◆ **Task instructions**
Leave out the pictures and transcribe the rest of the records exactly.

◆ **Data records**
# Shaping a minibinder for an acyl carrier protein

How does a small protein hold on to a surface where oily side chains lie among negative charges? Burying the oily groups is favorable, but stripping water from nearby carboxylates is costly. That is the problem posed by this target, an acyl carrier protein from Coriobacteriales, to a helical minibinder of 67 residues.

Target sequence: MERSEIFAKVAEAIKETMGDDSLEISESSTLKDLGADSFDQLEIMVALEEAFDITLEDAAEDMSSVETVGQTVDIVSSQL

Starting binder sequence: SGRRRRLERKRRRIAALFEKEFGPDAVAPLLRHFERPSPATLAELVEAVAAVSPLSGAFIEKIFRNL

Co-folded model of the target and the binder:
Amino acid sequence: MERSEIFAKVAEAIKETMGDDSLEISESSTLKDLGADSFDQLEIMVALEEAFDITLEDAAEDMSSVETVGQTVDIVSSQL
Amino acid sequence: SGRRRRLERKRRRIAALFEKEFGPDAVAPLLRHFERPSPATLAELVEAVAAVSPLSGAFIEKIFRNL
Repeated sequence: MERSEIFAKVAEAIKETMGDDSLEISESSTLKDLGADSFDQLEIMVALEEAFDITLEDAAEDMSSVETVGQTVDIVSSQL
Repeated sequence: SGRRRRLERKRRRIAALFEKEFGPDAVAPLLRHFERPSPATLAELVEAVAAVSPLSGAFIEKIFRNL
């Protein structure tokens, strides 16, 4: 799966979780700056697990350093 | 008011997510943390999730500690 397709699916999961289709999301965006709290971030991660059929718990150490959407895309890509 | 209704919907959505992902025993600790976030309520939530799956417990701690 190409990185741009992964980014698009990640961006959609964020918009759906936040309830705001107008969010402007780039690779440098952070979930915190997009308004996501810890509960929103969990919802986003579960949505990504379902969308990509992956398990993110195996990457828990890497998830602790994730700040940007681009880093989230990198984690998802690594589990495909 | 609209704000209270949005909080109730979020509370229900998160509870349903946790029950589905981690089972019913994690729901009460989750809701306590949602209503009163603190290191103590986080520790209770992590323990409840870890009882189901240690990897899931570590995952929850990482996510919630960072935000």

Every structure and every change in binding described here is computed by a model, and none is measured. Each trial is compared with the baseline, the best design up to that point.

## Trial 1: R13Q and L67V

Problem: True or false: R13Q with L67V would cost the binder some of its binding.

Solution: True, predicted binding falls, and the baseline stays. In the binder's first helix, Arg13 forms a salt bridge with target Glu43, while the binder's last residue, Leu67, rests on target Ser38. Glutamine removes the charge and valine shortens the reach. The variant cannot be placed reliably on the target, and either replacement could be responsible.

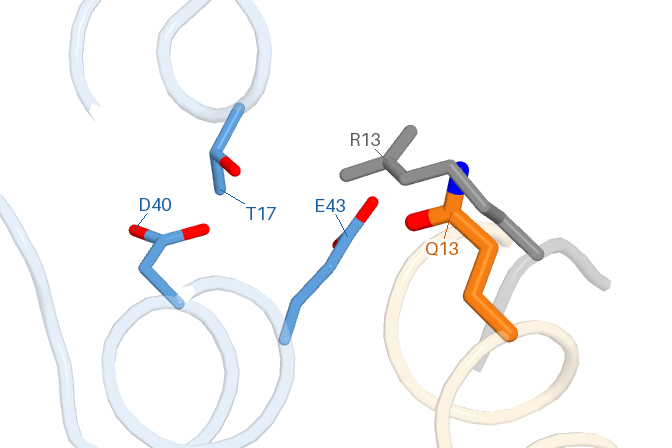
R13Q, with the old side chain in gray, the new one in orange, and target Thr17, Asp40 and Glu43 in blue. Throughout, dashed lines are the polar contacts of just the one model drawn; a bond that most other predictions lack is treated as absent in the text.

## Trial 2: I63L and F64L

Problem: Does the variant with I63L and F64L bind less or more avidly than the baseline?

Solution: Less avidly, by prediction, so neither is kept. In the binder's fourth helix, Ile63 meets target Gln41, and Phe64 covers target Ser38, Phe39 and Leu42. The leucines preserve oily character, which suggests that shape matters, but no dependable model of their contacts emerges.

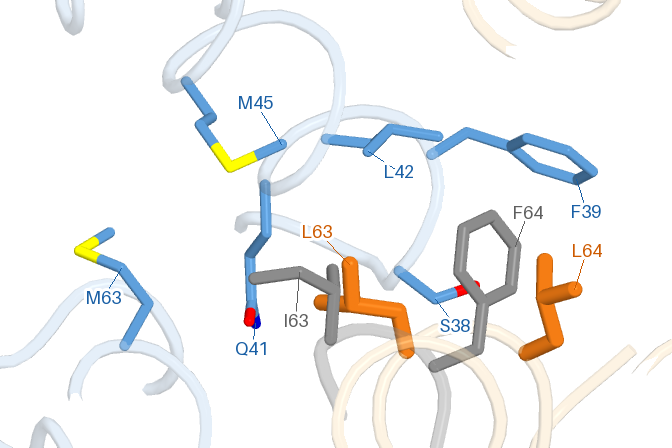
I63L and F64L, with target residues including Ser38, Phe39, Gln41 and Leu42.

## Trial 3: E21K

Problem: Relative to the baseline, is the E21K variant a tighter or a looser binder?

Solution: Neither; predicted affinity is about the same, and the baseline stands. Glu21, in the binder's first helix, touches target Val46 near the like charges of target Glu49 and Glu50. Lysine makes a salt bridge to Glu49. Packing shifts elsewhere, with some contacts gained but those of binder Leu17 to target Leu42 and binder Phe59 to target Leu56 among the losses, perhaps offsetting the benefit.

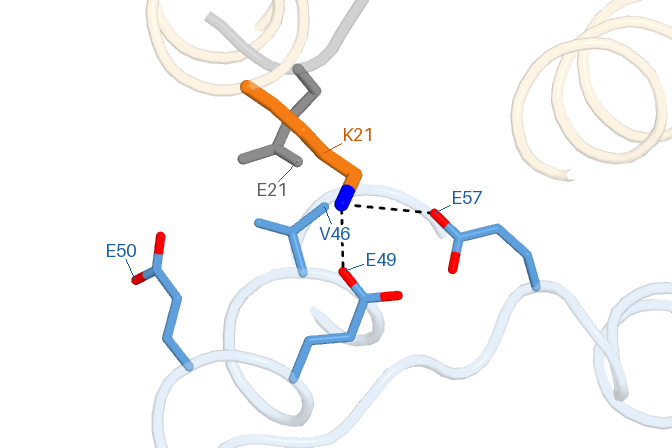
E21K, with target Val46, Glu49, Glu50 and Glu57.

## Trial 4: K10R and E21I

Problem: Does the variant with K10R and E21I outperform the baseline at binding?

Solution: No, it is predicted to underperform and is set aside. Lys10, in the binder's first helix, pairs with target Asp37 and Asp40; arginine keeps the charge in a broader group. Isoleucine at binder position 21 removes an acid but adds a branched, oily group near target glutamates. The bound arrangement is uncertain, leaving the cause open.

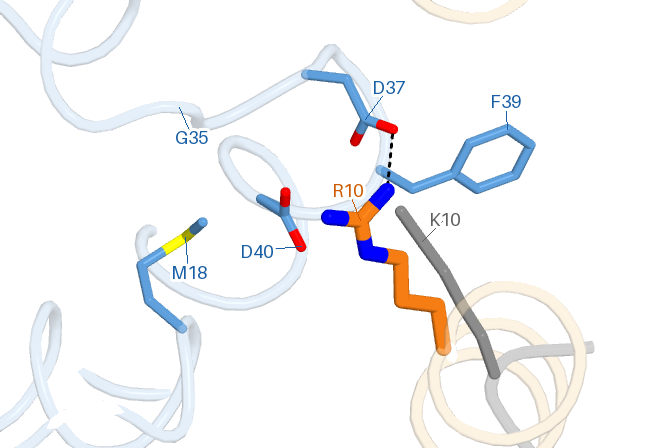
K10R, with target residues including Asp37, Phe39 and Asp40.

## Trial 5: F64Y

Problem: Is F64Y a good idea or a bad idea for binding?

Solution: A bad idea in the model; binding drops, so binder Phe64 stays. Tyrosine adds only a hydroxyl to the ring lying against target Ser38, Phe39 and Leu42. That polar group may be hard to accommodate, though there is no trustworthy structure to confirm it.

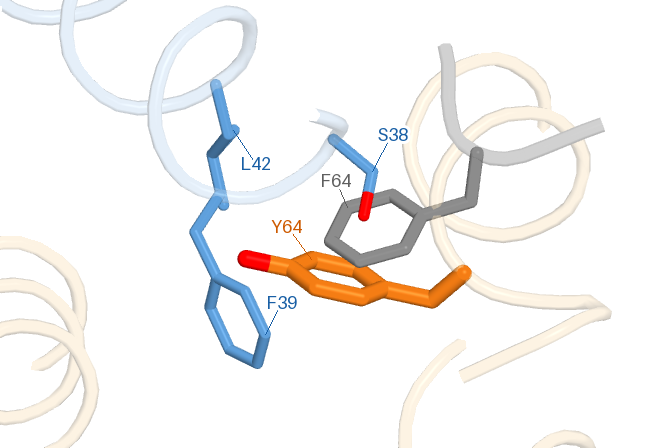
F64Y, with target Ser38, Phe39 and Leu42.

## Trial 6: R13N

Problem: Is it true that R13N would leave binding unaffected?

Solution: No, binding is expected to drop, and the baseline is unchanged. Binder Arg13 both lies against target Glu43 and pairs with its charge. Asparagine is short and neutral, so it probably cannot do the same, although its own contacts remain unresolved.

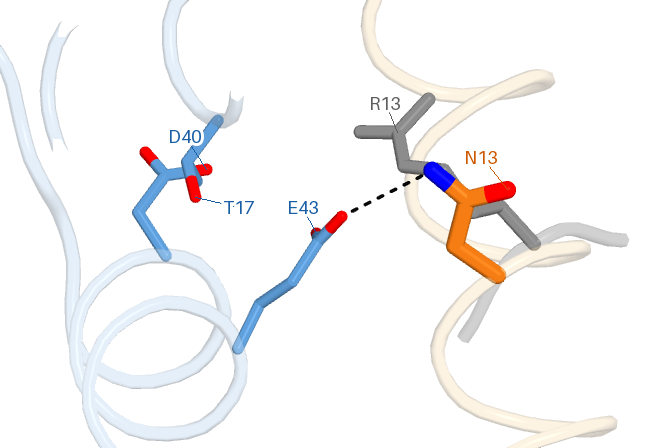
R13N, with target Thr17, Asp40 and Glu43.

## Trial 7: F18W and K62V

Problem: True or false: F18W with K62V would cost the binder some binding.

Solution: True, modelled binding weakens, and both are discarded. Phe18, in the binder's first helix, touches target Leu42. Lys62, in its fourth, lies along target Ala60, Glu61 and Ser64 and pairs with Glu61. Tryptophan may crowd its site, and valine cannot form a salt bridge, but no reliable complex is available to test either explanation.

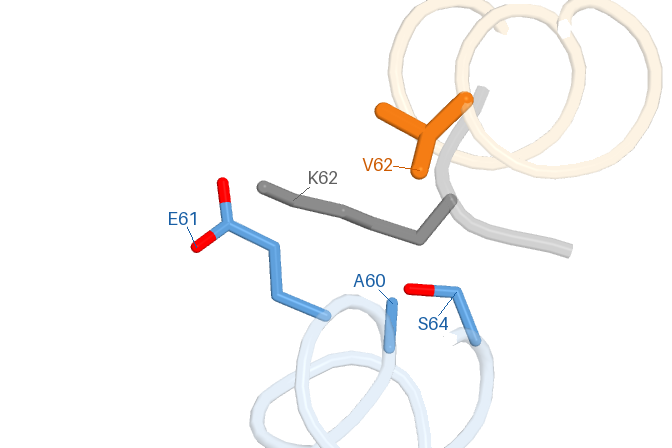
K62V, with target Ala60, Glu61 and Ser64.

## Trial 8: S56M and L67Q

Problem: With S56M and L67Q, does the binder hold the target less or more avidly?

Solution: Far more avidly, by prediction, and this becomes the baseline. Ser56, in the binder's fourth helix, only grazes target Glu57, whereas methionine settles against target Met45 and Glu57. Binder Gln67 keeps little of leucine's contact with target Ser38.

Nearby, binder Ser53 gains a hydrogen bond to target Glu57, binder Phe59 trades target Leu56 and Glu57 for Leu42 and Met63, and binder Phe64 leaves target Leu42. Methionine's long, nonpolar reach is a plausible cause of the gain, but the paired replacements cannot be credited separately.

◆ **Finished task**
# Shaping a minibinder for an acyl carrier protein

How does a small protein hold on to a surface where oily side chains lie among negative charges? Burying the oily groups is favorable, but stripping water from nearby carboxylates is costly. That is the problem posed by this target, an acyl carrier protein from Coriobacteriales, to a helical minibinder of 67 residues.

Target sequence: MERSEIFAKVAEAIKETMGDDSLEISESSTLKDLGADSFDQLEIMVALEEAFDITLEDAAEDMSSVETVGQTVDIVSSQL

Starting binder sequence: SGRRRRLERKRRRIAALFEKEFGPDAVAPLLRHFERPSPATLAELVEAVAAVSPLSGAFIEKIFRNL

Co-folded model of the target and the binder:
Amino acid sequence: MERSEIFAKVAEAIKETMGDDSLEISESSTLKDLGADSFDQLEIMVALEEAFDITLEDAAEDMSSVETVGQTVDIVSSQL
Amino acid sequence: SGRRRRLERKRRRIAALFEKEFGPDAVAPLLRHFERPSPATLAELVEAVAAVSPLSGAFIEKIFRNL
Repeated sequence: MERSEIFAKVAEAIKETMGDDSLEISESSTLKDLGADSFDQLEIMVALEEAFDITLEDAAEDMSSVETVGQTVDIVSSQL
Repeated sequence: SGRRRRLERKRRRIAALFEKEFGPDAVAPLLRHFERPSPATLAELVEAVAAVSPLSGAFIEKIFRNL
């Protein structure tokens, strides 16, 4: 799966979780700056697990350093 | 008011997510943390999730500690 397709699916999961289709999301965006709290971030991660059929718990150490959407895309890509 | 209704919907959505992902025993600790976030309520939530799956417990701690 190409990185741009992964980014698009990640961006959609964020918009759906936040309830705001107008969010402007780039690779440098952070979930915190997009308004996501810890509960929103969990919802986003579960949505990504379902969308990509992956398990993110195996990457828990890497998830602790994730700040940007681009880093989230990198984690998802690594589990495909 | 609209704000209270949005909080109730979020509370229900998160509870349903946790029950589905981690089972019913994690729901009460989750809701306590949602209503009163603190290191103590986080520790209770992590323990409840870890009882189901240690990897899931570590995952929850990482996510919630960072935000």

Every structure and every change in binding described here is computed by a model, and none is measured. Each trial is compared with the baseline, the best design up to that point.

## Trial 1: R13Q and L67V

Problem: True or false: R13Q with L67V would cost the binder some of its binding.

Solution: True, predicted binding falls, and the baseline stays. In the binder's first helix, Arg13 forms a salt bridge with target Glu43, while the binder's last residue, Leu67, rests on target Ser38. Glutamine removes the charge and valine shortens the reach. The variant cannot be placed reliably on the target, and either replacement could be responsible.

R13Q, with the old side chain in gray, the new one in orange, and target Thr17, Asp40 and Glu43 in blue. Throughout, dashed lines are the polar contacts of just the one model drawn; a bond that most other predictions lack is treated as absent in the text.

## Trial 2: I63L and F64L

Problem: Does the variant with I63L and F64L bind less or more avidly than the baseline?

Solution: Less avidly, by prediction, so neither is kept. In the binder's fourth helix, Ile63 meets target Gln41, and Phe64 covers target Ser38, Phe39 and Leu42. The leucines preserve oily character, which suggests that shape matters, but no dependable model of their contacts emerges.

I63L and F64L, with target residues including Ser38, Phe39, Gln41 and Leu42.

## Trial 3: E21K

Problem: Relative to the baseline, is the E21K variant a tighter or a looser binder?

Solution: Neither; predicted affinity is about the same, and the baseline stands. Glu21, in the binder's first helix, touches target Val46 near the like charges of target Glu49 and Glu50. Lysine makes a salt bridge to Glu49. Packing shifts elsewhere, with some contacts gained but those of binder Leu17 to target Leu42 and binder Phe59 to target Leu56 among the losses, perhaps offsetting the benefit.

E21K, with target Val46, Glu49, Glu50 and Glu57.

## Trial 4: K10R and E21I

Problem: Does the variant with K10R and E21I outperform the baseline at binding?

Solution: No, it is predicted to underperform and is set aside. Lys10, in the binder's first helix, pairs with target Asp37 and Asp40; arginine keeps the charge in a broader group. Isoleucine at binder position 21 removes an acid but adds a branched, oily group near target glutamates. The bound arrangement is uncertain, leaving the cause open.

K10R, with target residues including Asp37, Phe39 and Asp40.

## Trial 5: F64Y

Problem: Is F64Y a good idea or a bad idea for binding?

Solution: A bad idea in the model; binding drops, so binder Phe64 stays. Tyrosine adds only a hydroxyl to the ring lying against target Ser38, Phe39 and Leu42. That polar group may be hard to accommodate, though there is no trustworthy structure to confirm it.

F64Y, with target Ser38, Phe39 and Leu42.

## Trial 6: R13N

Problem: Is it true that R13N would leave binding unaffected?

Solution: No, binding is expected to drop, and the baseline is unchanged. Binder Arg13 both lies against target Glu43 and pairs with its charge. Asparagine is short and neutral, so it probably cannot do the same, although its own contacts remain unresolved.

R13N, with target Thr17, Asp40 and Glu43.

## Trial 7: F18W and K62V

Problem: True or false: F18W with K62V would cost the binder some binding.

Solution: True, modelled binding weakens, and both are discarded. Phe18, in the binder's first helix, touches target Leu42. Lys62, in its fourth, lies along target Ala60, Glu61 and Ser64 and pairs with Glu61. Tryptophan may crowd its site, and valine cannot form a salt bridge, but no reliable complex is available to test either explanation.

K62V, with target Ala60, Glu61 and Ser64.

## Trial 8: S56M and L67Q

Problem: With S56M and L67Q, does the binder hold the target less or more avidly?

Solution: Far more avidly, by prediction, and this becomes the baseline. Ser56, in the binder's fourth helix, only grazes target Glu57, whereas methionine settles against target Met45 and Glu57. Binder Gln67 keeps little of leucine's contact with target Ser38.

Nearby, binder Ser53 gains a hydrogen bond to target Glu57, binder Phe59 trades target Leu56 and Glu57 for Leu42 and Met63, and binder Phe64 leaves target Leu42. Methionine's long, nonpolar reach is a plausible cause of the gain, but the paired replacements cannot be credited separately.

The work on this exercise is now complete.